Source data
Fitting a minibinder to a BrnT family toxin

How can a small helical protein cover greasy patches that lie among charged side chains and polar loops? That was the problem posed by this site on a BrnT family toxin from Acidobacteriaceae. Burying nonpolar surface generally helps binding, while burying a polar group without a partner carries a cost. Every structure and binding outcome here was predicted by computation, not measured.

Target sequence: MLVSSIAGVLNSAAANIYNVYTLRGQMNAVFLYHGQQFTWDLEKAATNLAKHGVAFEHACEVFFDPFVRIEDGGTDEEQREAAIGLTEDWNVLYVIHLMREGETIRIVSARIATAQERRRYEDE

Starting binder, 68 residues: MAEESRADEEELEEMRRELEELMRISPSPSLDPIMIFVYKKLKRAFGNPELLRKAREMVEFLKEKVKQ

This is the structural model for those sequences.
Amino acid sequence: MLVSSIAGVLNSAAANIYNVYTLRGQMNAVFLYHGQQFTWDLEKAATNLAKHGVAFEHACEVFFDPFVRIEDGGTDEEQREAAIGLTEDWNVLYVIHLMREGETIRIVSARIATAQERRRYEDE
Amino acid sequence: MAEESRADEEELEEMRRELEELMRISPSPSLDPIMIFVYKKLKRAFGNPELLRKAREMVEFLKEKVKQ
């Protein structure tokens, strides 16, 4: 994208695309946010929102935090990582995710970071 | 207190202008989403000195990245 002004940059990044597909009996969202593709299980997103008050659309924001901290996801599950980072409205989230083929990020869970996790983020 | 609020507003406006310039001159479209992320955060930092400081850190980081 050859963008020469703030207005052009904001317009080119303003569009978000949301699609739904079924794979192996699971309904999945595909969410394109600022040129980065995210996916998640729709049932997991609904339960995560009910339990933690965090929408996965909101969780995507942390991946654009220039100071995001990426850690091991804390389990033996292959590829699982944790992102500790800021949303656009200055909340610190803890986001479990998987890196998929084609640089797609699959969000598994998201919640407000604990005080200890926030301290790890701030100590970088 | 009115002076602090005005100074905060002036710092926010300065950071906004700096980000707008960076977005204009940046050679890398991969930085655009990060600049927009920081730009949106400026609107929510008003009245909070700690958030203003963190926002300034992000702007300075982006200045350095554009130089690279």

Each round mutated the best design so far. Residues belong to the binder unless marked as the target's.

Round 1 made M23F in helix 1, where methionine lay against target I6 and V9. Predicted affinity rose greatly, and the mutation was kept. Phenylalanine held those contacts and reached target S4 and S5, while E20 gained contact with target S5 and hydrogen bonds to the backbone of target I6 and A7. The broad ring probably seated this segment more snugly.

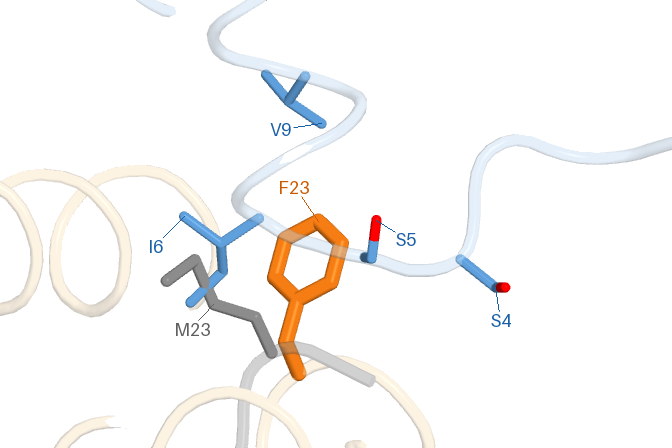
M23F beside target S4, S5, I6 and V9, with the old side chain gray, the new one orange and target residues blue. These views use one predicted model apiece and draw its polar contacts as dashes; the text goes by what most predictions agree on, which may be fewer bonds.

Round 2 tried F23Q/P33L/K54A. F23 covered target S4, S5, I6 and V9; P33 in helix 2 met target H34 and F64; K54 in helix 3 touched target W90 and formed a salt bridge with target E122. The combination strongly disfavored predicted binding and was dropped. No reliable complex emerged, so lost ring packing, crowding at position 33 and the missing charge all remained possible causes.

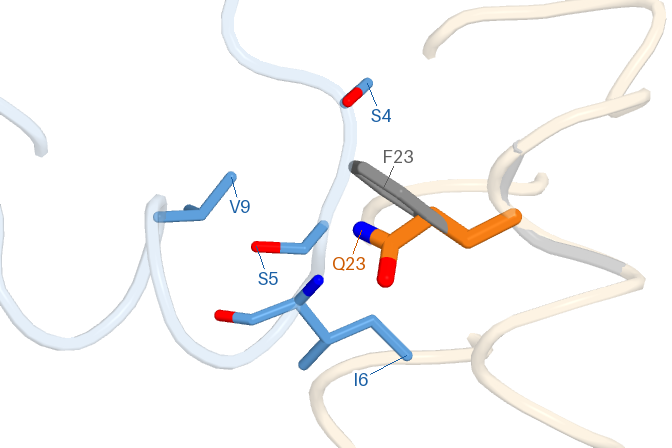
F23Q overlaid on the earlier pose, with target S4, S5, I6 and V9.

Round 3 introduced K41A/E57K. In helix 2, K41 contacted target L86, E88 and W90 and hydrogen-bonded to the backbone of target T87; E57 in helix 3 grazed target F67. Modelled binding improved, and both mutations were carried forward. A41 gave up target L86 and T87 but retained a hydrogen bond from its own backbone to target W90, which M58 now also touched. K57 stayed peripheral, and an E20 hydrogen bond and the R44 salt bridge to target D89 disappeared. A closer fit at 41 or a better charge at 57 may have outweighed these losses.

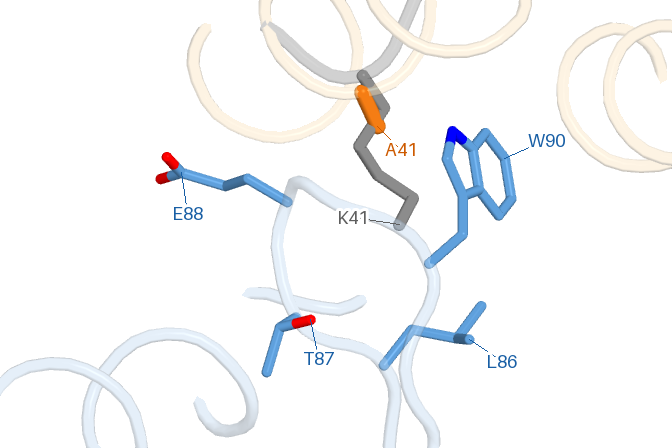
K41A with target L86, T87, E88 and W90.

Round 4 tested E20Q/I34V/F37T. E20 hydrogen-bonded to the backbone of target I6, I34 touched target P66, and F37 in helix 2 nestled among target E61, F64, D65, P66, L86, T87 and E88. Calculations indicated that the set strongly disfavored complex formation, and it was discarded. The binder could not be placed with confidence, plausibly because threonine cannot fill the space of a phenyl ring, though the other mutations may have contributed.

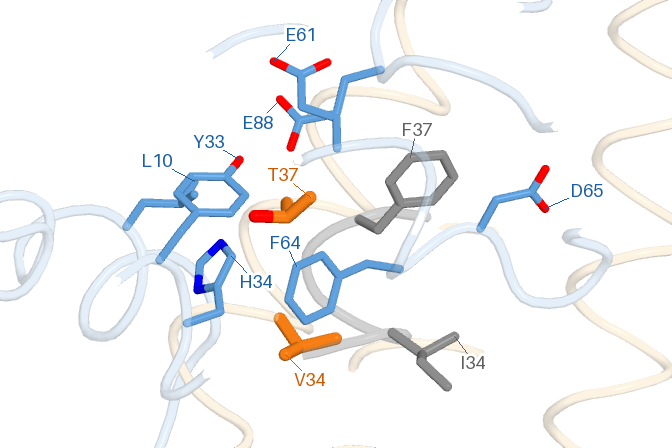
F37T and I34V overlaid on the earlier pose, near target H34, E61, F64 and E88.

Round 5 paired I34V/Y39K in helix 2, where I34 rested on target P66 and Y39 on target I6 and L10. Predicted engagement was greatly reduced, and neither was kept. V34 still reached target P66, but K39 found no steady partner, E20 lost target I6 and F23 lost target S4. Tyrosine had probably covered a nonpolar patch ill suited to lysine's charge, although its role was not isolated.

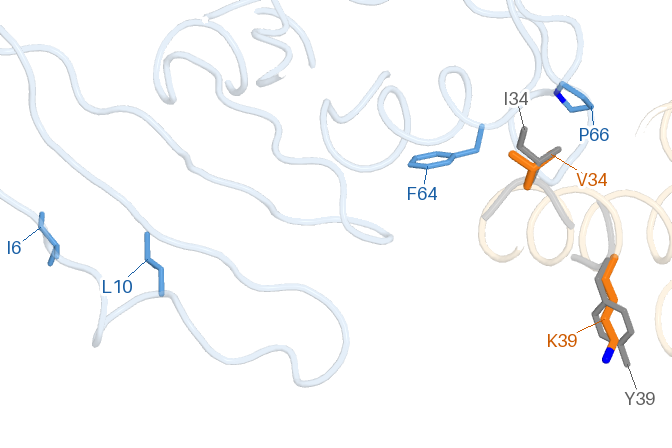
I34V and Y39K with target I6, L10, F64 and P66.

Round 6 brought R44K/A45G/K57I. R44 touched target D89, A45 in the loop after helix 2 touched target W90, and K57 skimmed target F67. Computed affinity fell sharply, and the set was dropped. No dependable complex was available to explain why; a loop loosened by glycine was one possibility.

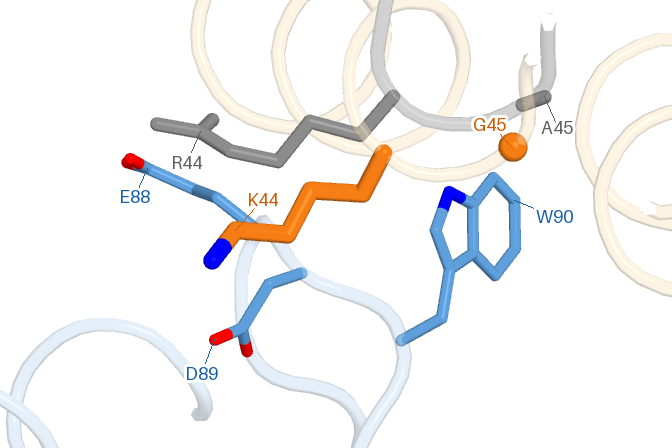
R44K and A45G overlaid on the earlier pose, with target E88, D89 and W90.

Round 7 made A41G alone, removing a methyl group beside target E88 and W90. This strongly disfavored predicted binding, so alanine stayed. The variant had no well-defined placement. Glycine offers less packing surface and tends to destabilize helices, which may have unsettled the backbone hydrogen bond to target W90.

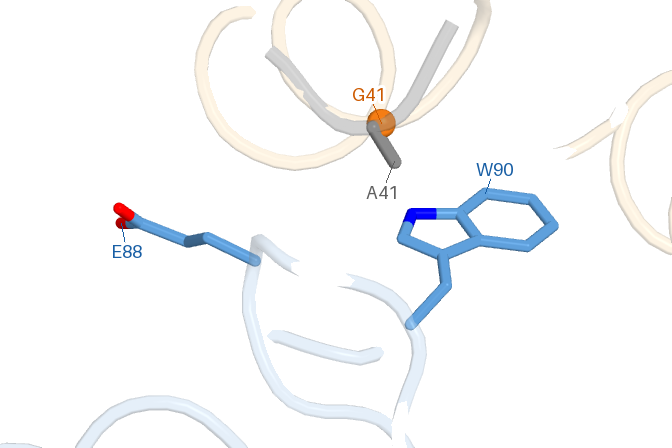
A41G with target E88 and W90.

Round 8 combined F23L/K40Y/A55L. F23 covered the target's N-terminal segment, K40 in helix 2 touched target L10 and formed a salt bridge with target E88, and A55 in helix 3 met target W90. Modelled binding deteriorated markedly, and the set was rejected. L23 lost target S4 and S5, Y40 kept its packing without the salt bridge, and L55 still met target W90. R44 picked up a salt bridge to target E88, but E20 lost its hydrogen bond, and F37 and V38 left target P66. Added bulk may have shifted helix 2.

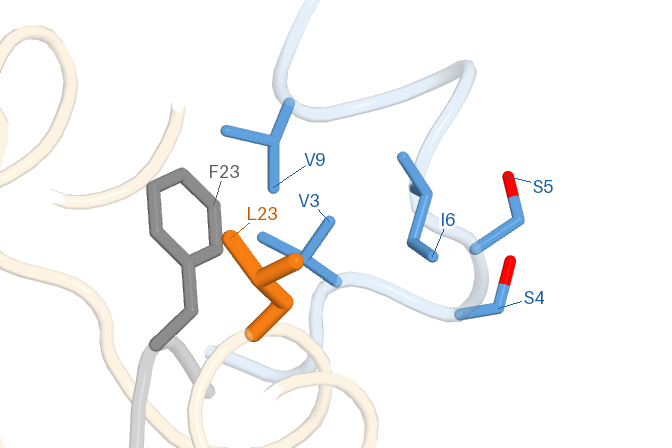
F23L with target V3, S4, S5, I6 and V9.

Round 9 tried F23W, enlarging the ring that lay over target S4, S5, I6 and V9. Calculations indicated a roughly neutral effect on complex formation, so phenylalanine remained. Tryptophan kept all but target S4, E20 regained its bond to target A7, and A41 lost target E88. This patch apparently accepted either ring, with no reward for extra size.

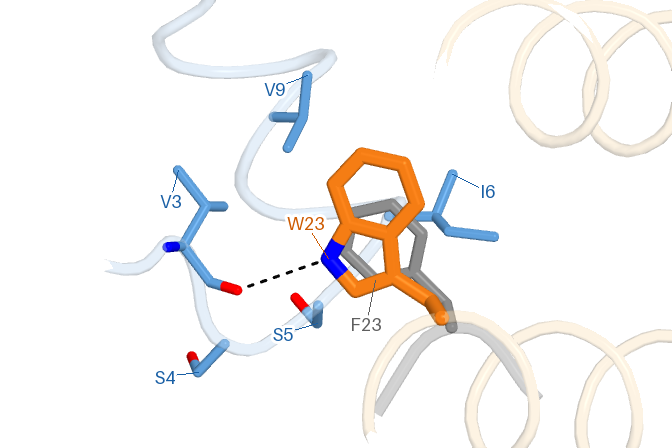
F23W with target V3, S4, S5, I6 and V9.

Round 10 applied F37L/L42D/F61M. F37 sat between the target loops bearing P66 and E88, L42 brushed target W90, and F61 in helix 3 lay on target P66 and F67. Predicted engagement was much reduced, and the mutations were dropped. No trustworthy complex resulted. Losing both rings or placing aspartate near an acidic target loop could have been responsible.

The task: Respond with the exact lines above running from the one containing "M23F beside target" to the one containing "F23Q overlaid on", both ends kept and no pictures included.

Result for this task:
M23F beside target S4, S5, I6 and V9, with the old side chain gray, the new one orange and target residues blue. These views use one predicted model apiece and draw its polar contacts as dashes; the text goes by what most predictions agree on, which may be fewer bonds.

Round 2 tried F23Q/P33L/K54A. F23 covered target S4, S5, I6 and V9; P33 in helix 2 met target H34 and F64; K54 in helix 3 touched target W90 and formed a salt bridge with target E122. The combination strongly disfavored predicted binding and was dropped. No reliable complex emerged, so lost ring packing, crowding at position 33 and the missing charge all remained possible causes.

F23Q overlaid on the earlier pose, with target S4, S5, I6 and V9.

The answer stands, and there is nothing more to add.